Exercise: Your task is to retype every entry exactly while omitting the pictures.

(Stored data)
· · · · ·

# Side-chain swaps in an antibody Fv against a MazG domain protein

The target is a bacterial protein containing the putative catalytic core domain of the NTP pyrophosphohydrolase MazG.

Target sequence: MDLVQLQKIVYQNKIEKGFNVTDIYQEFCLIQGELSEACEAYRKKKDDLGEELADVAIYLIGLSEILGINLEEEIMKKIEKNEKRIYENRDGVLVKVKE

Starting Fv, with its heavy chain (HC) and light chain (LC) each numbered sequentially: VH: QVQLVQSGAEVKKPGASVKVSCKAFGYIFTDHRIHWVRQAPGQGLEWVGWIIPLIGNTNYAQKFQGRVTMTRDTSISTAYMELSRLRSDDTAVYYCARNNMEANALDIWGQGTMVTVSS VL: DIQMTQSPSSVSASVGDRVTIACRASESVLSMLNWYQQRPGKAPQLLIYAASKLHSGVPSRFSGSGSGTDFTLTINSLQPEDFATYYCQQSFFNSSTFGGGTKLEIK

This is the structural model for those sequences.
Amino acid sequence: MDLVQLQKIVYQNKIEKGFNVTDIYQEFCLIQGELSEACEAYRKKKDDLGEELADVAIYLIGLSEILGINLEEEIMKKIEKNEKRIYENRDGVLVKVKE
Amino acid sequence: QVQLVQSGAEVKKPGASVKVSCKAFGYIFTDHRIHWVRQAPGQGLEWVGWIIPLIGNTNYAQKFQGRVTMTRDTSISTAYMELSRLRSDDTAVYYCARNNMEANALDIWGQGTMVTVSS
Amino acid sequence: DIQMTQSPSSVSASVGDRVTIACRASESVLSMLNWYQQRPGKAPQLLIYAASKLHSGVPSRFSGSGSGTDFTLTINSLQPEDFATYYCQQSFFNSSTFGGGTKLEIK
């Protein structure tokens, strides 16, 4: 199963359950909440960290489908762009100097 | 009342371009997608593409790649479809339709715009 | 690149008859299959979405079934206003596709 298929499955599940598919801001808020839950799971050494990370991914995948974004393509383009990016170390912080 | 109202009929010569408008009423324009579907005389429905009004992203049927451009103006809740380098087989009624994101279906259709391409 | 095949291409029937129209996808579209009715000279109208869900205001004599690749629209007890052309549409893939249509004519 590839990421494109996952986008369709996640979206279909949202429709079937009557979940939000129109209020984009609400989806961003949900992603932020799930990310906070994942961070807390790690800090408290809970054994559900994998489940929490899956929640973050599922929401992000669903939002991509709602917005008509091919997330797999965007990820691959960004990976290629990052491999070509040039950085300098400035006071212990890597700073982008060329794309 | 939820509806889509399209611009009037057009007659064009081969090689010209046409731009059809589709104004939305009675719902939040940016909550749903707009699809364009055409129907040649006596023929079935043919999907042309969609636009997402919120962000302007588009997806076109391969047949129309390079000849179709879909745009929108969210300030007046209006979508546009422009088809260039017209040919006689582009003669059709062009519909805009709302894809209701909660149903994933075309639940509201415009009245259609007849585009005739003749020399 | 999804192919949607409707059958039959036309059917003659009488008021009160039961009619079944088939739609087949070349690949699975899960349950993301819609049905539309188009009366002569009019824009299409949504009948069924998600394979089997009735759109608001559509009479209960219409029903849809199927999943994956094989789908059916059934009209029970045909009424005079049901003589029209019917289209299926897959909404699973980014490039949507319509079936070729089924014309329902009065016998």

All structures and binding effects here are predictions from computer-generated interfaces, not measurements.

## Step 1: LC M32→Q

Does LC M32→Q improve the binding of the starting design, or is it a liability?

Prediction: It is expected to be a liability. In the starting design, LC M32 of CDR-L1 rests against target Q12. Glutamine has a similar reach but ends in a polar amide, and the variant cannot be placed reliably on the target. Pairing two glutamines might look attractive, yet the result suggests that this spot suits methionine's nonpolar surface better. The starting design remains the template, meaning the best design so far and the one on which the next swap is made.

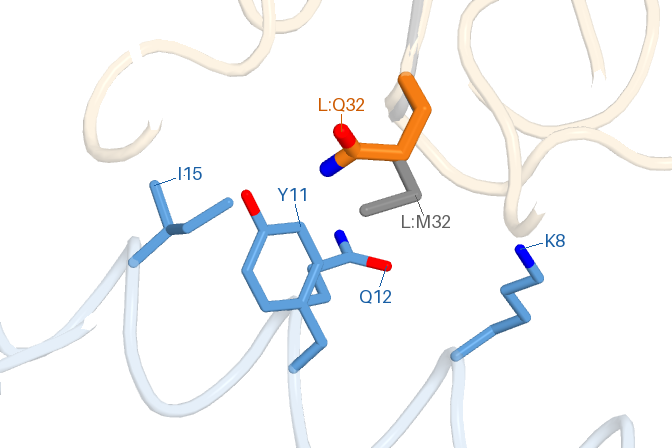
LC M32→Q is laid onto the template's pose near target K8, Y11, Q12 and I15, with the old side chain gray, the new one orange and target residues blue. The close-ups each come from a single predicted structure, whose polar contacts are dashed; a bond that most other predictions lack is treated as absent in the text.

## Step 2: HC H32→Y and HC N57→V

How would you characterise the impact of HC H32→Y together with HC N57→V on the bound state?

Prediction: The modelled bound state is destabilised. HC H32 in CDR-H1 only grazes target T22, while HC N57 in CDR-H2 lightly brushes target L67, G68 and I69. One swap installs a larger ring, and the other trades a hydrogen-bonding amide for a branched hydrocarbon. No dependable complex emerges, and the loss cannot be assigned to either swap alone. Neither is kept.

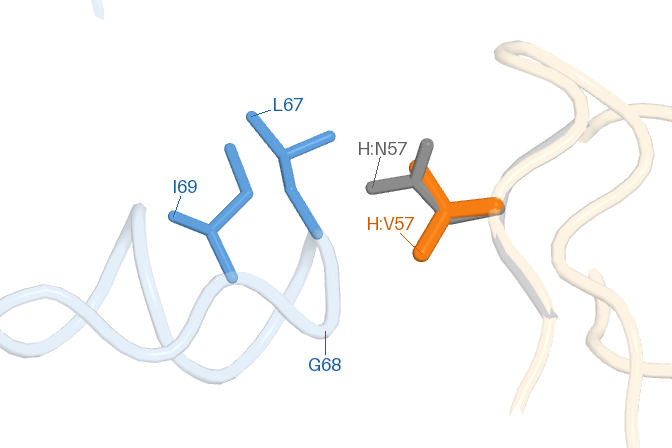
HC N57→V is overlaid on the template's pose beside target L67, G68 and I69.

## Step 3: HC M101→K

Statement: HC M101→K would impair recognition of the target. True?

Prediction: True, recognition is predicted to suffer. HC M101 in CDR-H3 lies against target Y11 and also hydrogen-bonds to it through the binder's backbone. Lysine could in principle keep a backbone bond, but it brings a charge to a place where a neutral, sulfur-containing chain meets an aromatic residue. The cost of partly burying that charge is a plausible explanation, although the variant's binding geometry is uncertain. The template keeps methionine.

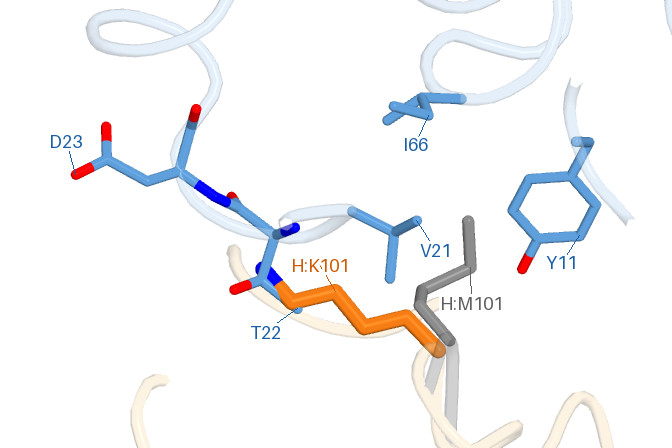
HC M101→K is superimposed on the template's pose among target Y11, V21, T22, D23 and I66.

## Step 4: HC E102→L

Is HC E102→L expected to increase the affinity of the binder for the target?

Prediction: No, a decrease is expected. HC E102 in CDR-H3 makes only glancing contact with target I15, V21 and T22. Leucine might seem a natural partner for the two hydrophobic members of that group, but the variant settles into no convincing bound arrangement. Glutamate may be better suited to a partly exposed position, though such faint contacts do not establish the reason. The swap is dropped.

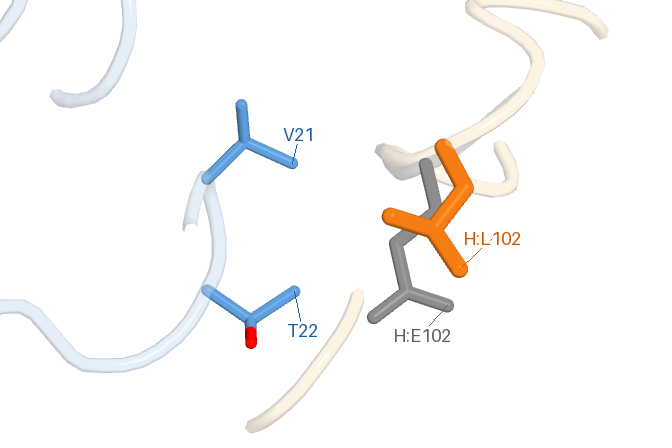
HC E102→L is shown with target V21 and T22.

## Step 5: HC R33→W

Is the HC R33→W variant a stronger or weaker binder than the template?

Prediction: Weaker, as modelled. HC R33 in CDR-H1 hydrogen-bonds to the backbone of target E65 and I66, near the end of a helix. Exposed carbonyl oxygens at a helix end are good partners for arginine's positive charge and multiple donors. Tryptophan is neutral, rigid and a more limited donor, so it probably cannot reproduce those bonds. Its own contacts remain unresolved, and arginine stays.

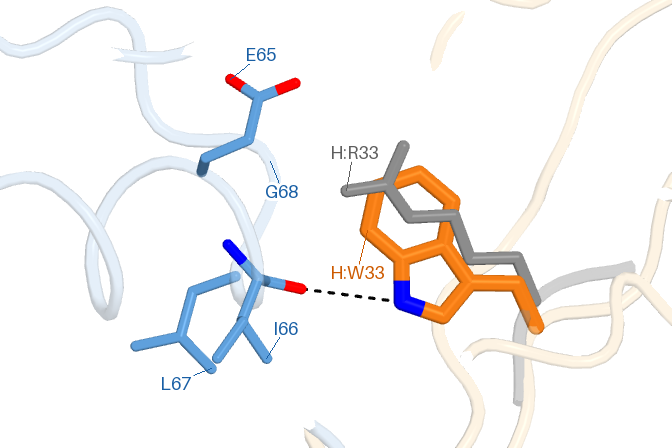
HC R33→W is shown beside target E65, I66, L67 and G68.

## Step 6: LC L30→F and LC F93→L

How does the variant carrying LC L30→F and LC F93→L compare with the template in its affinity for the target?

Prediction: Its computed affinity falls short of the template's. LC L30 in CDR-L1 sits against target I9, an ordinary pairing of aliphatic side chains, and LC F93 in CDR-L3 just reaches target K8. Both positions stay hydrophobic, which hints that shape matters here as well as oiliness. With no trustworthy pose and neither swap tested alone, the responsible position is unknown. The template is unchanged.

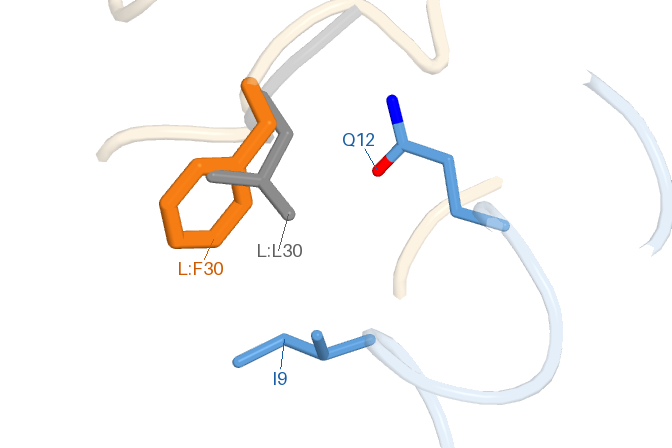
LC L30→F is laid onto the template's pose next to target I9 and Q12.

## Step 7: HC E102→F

· · · · ·

Response below:
# Side-chain swaps in an antibody Fv against a MazG domain protein

The target is a bacterial protein containing the putative catalytic core domain of the NTP pyrophosphohydrolase MazG.

Target sequence: MDLVQLQKIVYQNKIEKGFNVTDIYQEFCLIQGELSEACEAYRKKKDDLGEELADVAIYLIGLSEILGINLEEEIMKKIEKNEKRIYENRDGVLVKVKE

Starting Fv, with its heavy chain (HC) and light chain (LC) each numbered sequentially: VH: QVQLVQSGAEVKKPGASVKVSCKAFGYIFTDHRIHWVRQAPGQGLEWVGWIIPLIGNTNYAQKFQGRVTMTRDTSISTAYMELSRLRSDDTAVYYCARNNMEANALDIWGQGTMVTVSS VL: DIQMTQSPSSVSASVGDRVTIACRASESVLSMLNWYQQRPGKAPQLLIYAASKLHSGVPSRFSGSGSGTDFTLTINSLQPEDFATYYCQQSFFNSSTFGGGTKLEIK

This is the structural model for those sequences.
Amino acid sequence: MDLVQLQKIVYQNKIEKGFNVTDIYQEFCLIQGELSEACEAYRKKKDDLGEELADVAIYLIGLSEILGINLEEEIMKKIEKNEKRIYENRDGVLVKVKE
Amino acid sequence: QVQLVQSGAEVKKPGASVKVSCKAFGYIFTDHRIHWVRQAPGQGLEWVGWIIPLIGNTNYAQKFQGRVTMTRDTSISTAYMELSRLRSDDTAVYYCARNNMEANALDIWGQGTMVTVSS
Amino acid sequence: DIQMTQSPSSVSASVGDRVTIACRASESVLSMLNWYQQRPGKAPQLLIYAASKLHSGVPSRFSGSGSGTDFTLTINSLQPEDFATYYCQQSFFNSSTFGGGTKLEIK
């Protein structure tokens, strides 16, 4: 199963359950909440960290489908762009100097 | 009342371009997608593409790649479809339709715009 | 690149008859299959979405079934206003596709 298929499955599940598919801001808020839950799971050494990370991914995948974004393509383009990016170390912080 | 109202009929010569408008009423324009579907005389429905009004992203049927451009103006809740380098087989009624994101279906259709391409 | 095949291409029937129209996808579209009715000279109208869900205001004599690749629209007890052309549409893939249509004519 590839990421494109996952986008369709996640979206279909949202429709079937009557979940939000129109209020984009609400989806961003949900992603932020799930990310906070994942961070807390790690800090408290809970054994559900994998489940929490899956929640973050599922929401992000669903939002991509709602917005008509091919997330797999965007990820691959960004990976290629990052491999070509040039950085300098400035006071212990890597700073982008060329794309 | 939820509806889509399209611009009037057009007659064009081969090689010209046409731009059809589709104004939305009675719902939040940016909550749903707009699809364009055409129907040649006596023929079935043919999907042309969609636009997402919120962000302007588009997806076109391969047949129309390079000849179709879909745009929108969210300030007046209006979508546009422009088809260039017209040919006689582009003669059709062009519909805009709302894809209701909660149903994933075309639940509201415009009245259609007849585009005739003749020399 | 999804192919949607409707059958039959036309059917003659009488008021009160039961009619079944088939739609087949070349690949699975899960349950993301819609049905539309188009009366002569009019824009299409949504009948069924998600394979089997009735759109608001559509009479209960219409029903849809199927999943994956094989789908059916059934009209029970045909009424005079049901003589029209019917289209299926897959909404699973980014490039949507319509079936070729089924014309329902009065016998």

All structures and binding effects here are predictions from computer-generated interfaces, not measurements.

## Step 1: LC M32→Q

Does LC M32→Q improve the binding of the starting design, or is it a liability?

Prediction: It is expected to be a liability. In the starting design, LC M32 of CDR-L1 rests against target Q12. Glutamine has a similar reach but ends in a polar amide, and the variant cannot be placed reliably on the target. Pairing two glutamines might look attractive, yet the result suggests that this spot suits methionine's nonpolar surface better. The starting design remains the template, meaning the best design so far and the one on which the next swap is made.

LC M32→Q is laid onto the template's pose near target K8, Y11, Q12 and I15, with the old side chain gray, the new one orange and target residues blue. The close-ups each come from a single predicted structure, whose polar contacts are dashed; a bond that most other predictions lack is treated as absent in the text.

## Step 2: HC H32→Y and HC N57→V

How would you characterise the impact of HC H32→Y together with HC N57→V on the bound state?

Prediction: The modelled bound state is destabilised. HC H32 in CDR-H1 only grazes target T22, while HC N57 in CDR-H2 lightly brushes target L67, G68 and I69. One swap installs a larger ring, and the other trades a hydrogen-bonding amide for a branched hydrocarbon. No dependable complex emerges, and the loss cannot be assigned to either swap alone. Neither is kept.

HC N57→V is overlaid on the template's pose beside target L67, G68 and I69.

## Step 3: HC M101→K

Statement: HC M101→K would impair recognition of the target. True?

Prediction: True, recognition is predicted to suffer. HC M101 in CDR-H3 lies against target Y11 and also hydrogen-bonds to it through the binder's backbone. Lysine could in principle keep a backbone bond, but it brings a charge to a place where a neutral, sulfur-containing chain meets an aromatic residue. The cost of partly burying that charge is a plausible explanation, although the variant's binding geometry is uncertain. The template keeps methionine.

HC M101→K is superimposed on the template's pose among target Y11, V21, T22, D23 and I66.

## Step 4: HC E102→L

Is HC E102→L expected to increase the affinity of the binder for the target?

Prediction: No, a decrease is expected. HC E102 in CDR-H3 makes only glancing contact with target I15, V21 and T22. Leucine might seem a natural partner for the two hydrophobic members of that group, but the variant settles into no convincing bound arrangement. Glutamate may be better suited to a partly exposed position, though such faint contacts do not establish the reason. The swap is dropped.

HC E102→L is shown with target V21 and T22.

## Step 5: HC R33→W

Is the HC R33→W variant a stronger or weaker binder than the template?

Prediction: Weaker, as modelled. HC R33 in CDR-H1 hydrogen-bonds to the backbone of target E65 and I66, near the end of a helix. Exposed carbonyl oxygens at a helix end are good partners for arginine's positive charge and multiple donors. Tryptophan is neutral, rigid and a more limited donor, so it probably cannot reproduce those bonds. Its own contacts remain unresolved, and arginine stays.

HC R33→W is shown beside target E65, I66, L67 and G68.

## Step 6: LC L30→F and LC F93→L

How does the variant carrying LC L30→F and LC F93→L compare with the template in its affinity for the target?

Prediction: Its computed affinity falls short of the template's. LC L30 in CDR-L1 sits against target I9, an ordinary pairing of aliphatic side chains, and LC F93 in CDR-L3 just reaches target K8. Both positions stay hydrophobic, which hints that shape matters here as well as oiliness. With no trustworthy pose and neither swap tested alone, the responsible position is unknown. The template is unchanged.

LC L30→F is laid onto the template's pose next to target I9 and Q12.

## Step 7: HC E102→F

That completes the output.